Drastic Deterioration in Break Even Point Ratio of Japanese Manufacturers May Well Indicate Further Tough Job Market in Japan

Sunday, September 13, 2009 – Osaka, Japan

Nikkei, Japan's leading newspaper specialized in economy and politics, reported today that break even point ratio* of Japanese manufacturers for 2008 increased by 13.1% from 2007 to 89.2%, reaching the level of 7 years ago. This is because the degree of cost reduction such as of fixed cost was not in line with the drastic reduction in sales attributing to worldwide bad economy. It is said that the performance of manufacturers are beginning to improve, but since increasing sales is difficult companies will need to further cut costs to improve break even point ratio. This implies that there will be further job and/or salary cuts meaning tough job market continues.

This finding is based on the Nikkei’s survey in which data of 1009 manufacturers listed whose metrics can be compared on the consecutive basis were collected and analyzed. The most critical reason for the deterioration in break even point ratio is reduction in sales, which was minus 10.7% vs. 2007 for 2008.
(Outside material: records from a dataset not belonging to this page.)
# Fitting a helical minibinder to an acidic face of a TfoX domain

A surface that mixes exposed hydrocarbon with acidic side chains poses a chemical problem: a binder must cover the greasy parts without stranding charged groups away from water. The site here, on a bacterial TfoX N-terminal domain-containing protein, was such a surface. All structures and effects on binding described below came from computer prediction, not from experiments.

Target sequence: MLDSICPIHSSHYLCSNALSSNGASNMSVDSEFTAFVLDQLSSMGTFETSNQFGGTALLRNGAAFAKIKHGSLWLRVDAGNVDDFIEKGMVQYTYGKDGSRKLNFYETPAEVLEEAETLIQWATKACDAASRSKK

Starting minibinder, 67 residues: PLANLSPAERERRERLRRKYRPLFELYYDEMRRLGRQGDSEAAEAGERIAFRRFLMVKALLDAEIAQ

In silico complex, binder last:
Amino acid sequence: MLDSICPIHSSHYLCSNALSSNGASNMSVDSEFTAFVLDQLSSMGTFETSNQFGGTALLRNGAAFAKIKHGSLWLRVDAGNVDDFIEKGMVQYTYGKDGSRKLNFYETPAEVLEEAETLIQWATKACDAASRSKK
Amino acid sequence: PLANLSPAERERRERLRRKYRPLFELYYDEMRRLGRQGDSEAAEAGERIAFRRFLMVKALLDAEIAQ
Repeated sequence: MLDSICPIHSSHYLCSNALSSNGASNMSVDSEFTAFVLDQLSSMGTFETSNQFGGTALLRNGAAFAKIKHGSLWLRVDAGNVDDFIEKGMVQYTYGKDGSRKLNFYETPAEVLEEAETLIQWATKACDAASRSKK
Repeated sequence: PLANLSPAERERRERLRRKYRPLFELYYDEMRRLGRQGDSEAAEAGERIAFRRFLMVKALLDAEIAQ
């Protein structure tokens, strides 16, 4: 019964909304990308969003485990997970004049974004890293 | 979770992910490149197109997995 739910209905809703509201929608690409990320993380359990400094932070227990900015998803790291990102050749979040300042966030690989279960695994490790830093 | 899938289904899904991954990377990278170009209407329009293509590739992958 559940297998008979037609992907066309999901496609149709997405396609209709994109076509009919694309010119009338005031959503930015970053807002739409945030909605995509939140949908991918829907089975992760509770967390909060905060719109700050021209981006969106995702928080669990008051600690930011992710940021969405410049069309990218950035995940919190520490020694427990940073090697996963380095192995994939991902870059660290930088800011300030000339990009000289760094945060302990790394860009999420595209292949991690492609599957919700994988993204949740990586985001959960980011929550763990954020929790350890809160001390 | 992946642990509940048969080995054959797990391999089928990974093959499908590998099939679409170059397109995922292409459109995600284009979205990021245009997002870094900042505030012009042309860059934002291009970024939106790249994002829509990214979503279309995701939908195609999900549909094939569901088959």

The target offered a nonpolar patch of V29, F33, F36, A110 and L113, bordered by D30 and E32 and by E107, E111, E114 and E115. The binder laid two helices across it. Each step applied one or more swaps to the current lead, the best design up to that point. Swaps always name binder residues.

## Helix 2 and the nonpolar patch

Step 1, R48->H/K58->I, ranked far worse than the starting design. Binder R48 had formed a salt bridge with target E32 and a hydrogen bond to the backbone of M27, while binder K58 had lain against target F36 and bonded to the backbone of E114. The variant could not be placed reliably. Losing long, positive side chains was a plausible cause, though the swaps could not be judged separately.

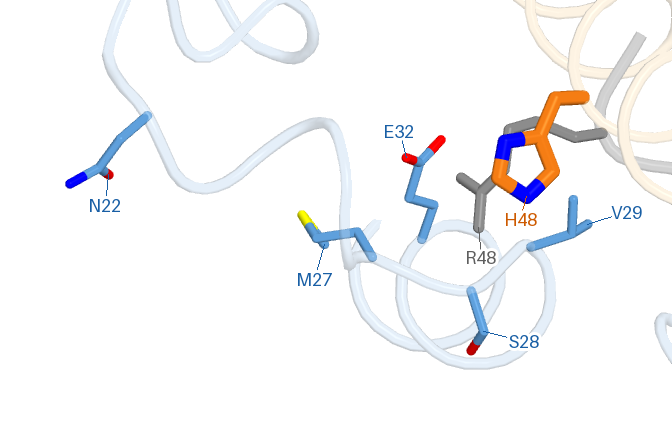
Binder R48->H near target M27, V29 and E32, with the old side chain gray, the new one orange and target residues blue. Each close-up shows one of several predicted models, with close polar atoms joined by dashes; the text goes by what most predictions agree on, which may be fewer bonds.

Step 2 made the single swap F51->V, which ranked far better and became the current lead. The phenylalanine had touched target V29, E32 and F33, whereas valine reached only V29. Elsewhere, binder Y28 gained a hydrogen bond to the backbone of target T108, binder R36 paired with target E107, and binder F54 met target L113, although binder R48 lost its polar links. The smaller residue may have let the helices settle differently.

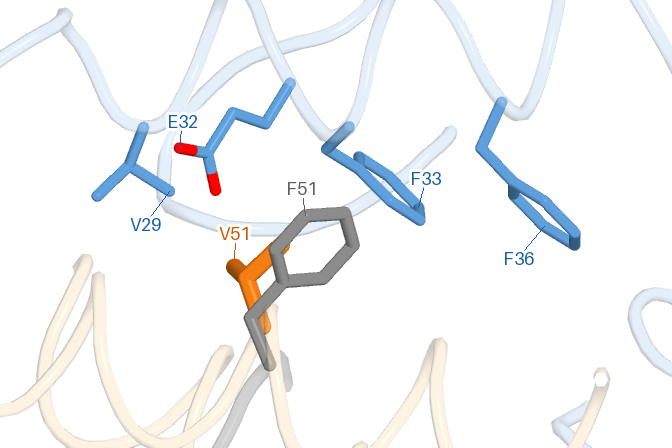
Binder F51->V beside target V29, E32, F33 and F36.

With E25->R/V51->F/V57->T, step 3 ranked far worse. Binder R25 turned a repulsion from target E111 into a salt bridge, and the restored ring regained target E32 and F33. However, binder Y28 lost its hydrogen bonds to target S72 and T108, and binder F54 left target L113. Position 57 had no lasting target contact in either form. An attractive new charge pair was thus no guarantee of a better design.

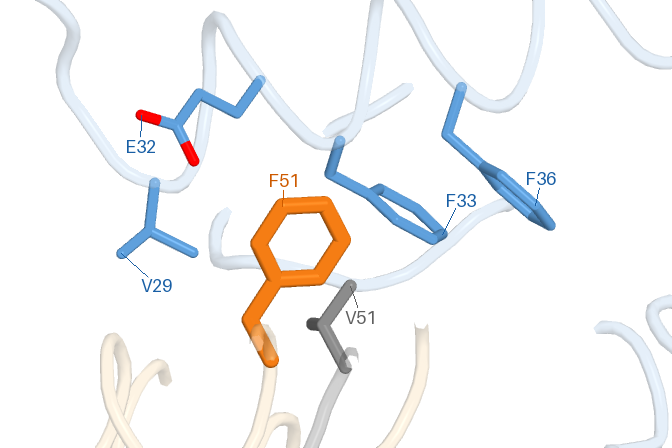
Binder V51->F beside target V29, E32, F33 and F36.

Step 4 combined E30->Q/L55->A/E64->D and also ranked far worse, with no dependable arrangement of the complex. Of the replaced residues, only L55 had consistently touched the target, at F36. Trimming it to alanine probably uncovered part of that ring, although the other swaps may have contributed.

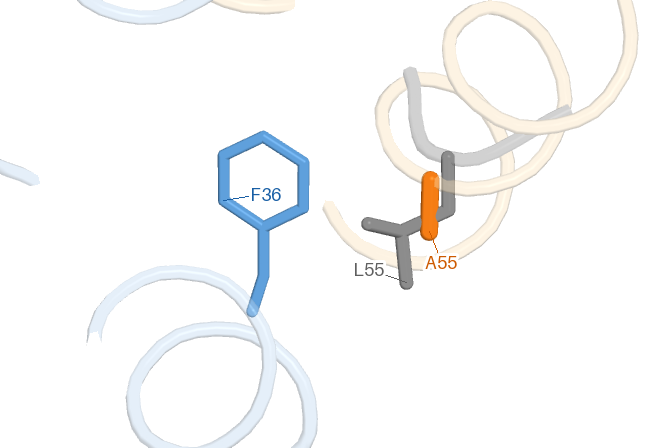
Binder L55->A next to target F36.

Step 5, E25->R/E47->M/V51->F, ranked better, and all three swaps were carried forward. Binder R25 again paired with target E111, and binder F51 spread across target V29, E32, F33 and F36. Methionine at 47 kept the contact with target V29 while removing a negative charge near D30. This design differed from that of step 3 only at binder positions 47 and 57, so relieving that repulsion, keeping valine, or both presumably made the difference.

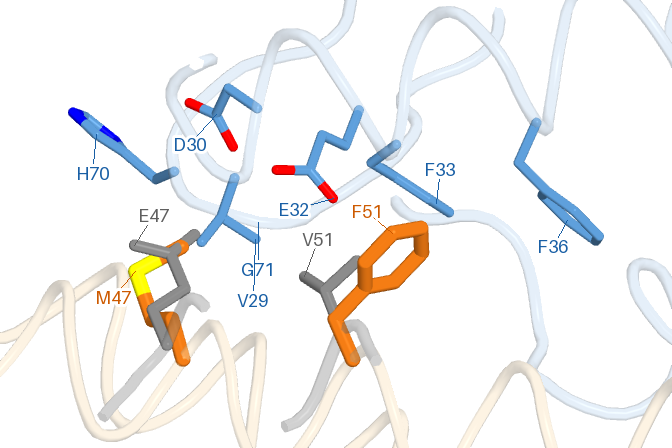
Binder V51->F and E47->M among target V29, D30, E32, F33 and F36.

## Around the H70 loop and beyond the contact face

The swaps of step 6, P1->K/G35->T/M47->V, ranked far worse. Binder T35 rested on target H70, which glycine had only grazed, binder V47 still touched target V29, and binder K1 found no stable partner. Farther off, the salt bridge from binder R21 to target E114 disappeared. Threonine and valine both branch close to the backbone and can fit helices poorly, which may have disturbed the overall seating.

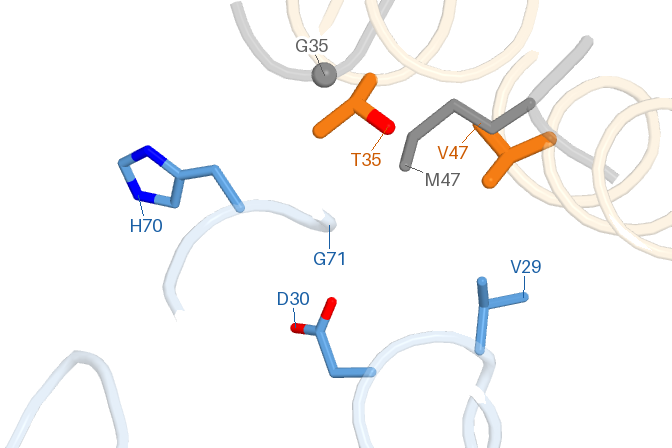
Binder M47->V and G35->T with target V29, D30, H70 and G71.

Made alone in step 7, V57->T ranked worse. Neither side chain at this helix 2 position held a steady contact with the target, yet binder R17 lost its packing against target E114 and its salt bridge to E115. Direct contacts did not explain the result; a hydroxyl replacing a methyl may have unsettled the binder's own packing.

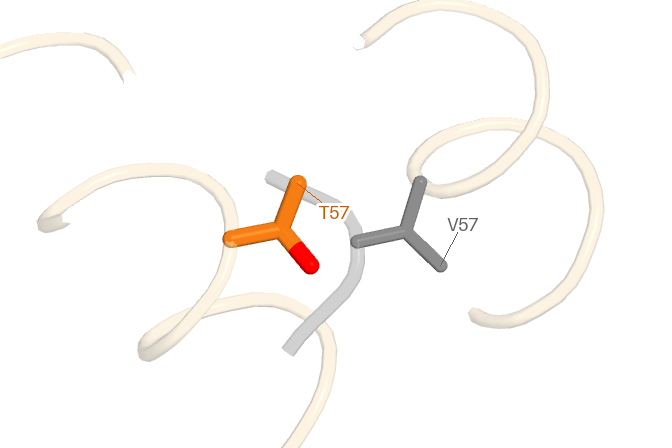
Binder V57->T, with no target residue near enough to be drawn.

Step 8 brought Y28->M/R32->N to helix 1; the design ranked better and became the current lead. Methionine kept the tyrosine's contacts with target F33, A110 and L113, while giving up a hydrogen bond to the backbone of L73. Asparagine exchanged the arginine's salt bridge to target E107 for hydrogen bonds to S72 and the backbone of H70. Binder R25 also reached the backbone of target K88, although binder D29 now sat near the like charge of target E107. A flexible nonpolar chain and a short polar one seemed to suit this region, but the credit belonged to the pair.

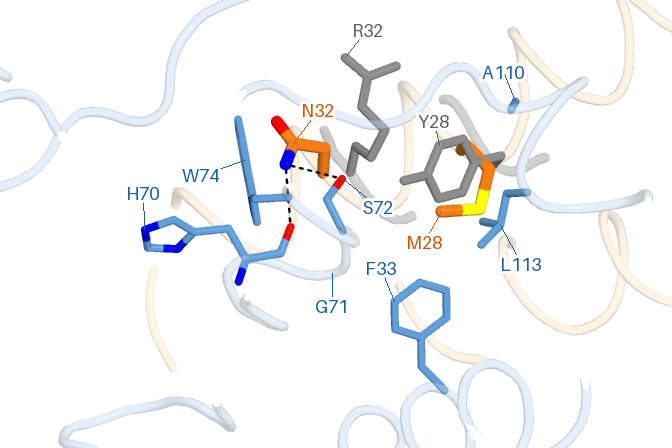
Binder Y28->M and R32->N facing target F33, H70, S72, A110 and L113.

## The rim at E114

Looking into more details, it can be concluded that companies were unable to cope sufficiently with drop in sales. This is because variable cost such as cost of raw materials was minus 9.7% vs. 2007 for 2008, i.e. the attrition rate is smaller than that of sales. On the other hand, fixed cost was plus 1.5% vs. 2007 for 2008 although personnel cost was minus 2.9% vs. 2007 for 2008. This is because companies had been aggressively investing until the first half of 2008 leading to depreciation being plus 7.6% vs. 2007 for 2008. It is estimated that consolidated sales for the year ending in March 2010 would be minus 13% vs. previous year and cost reduction would be the key for performance improvement.

Looking into more detail by industry, break even point ratio for automobile that has dropped sales drastically in the U.S. and Europe reached 96.2% which was increase by 23% from 2007, and this figure is serious because it had not surpassed 90% since 1995. Other industries whose drop in the figure was serious include oil (71 points), nonferrous (8 points), precision machinery (16 points). Food was the only industry whose figure improved among 17 industries.

Break even point ratio of over 100% means cost is bigger than sales thus the company going in red. Break even point ratio of Advantest Corporation whose sales of semiconductor test equipment reached 150% resulting in consolidated operation loss of 49.5 billion yen. Therefore, the company is planning to decrease fixed cost by job and salary cut in order to decrease the amount of loss. It is likely that other companies would take the same measures to improve their break even point; therefore, the job market is likely remain tough for the time being.

* Break Even Point Ratio: break even point of a company is the sales when the cost and sales is the same. Dividing this by the actual sales is the break even point ratio. Below 100% means the company is in black and over 100% means the company is in red. The smaller the break even point ratio, the more resistant to drop in sales thus better profitability.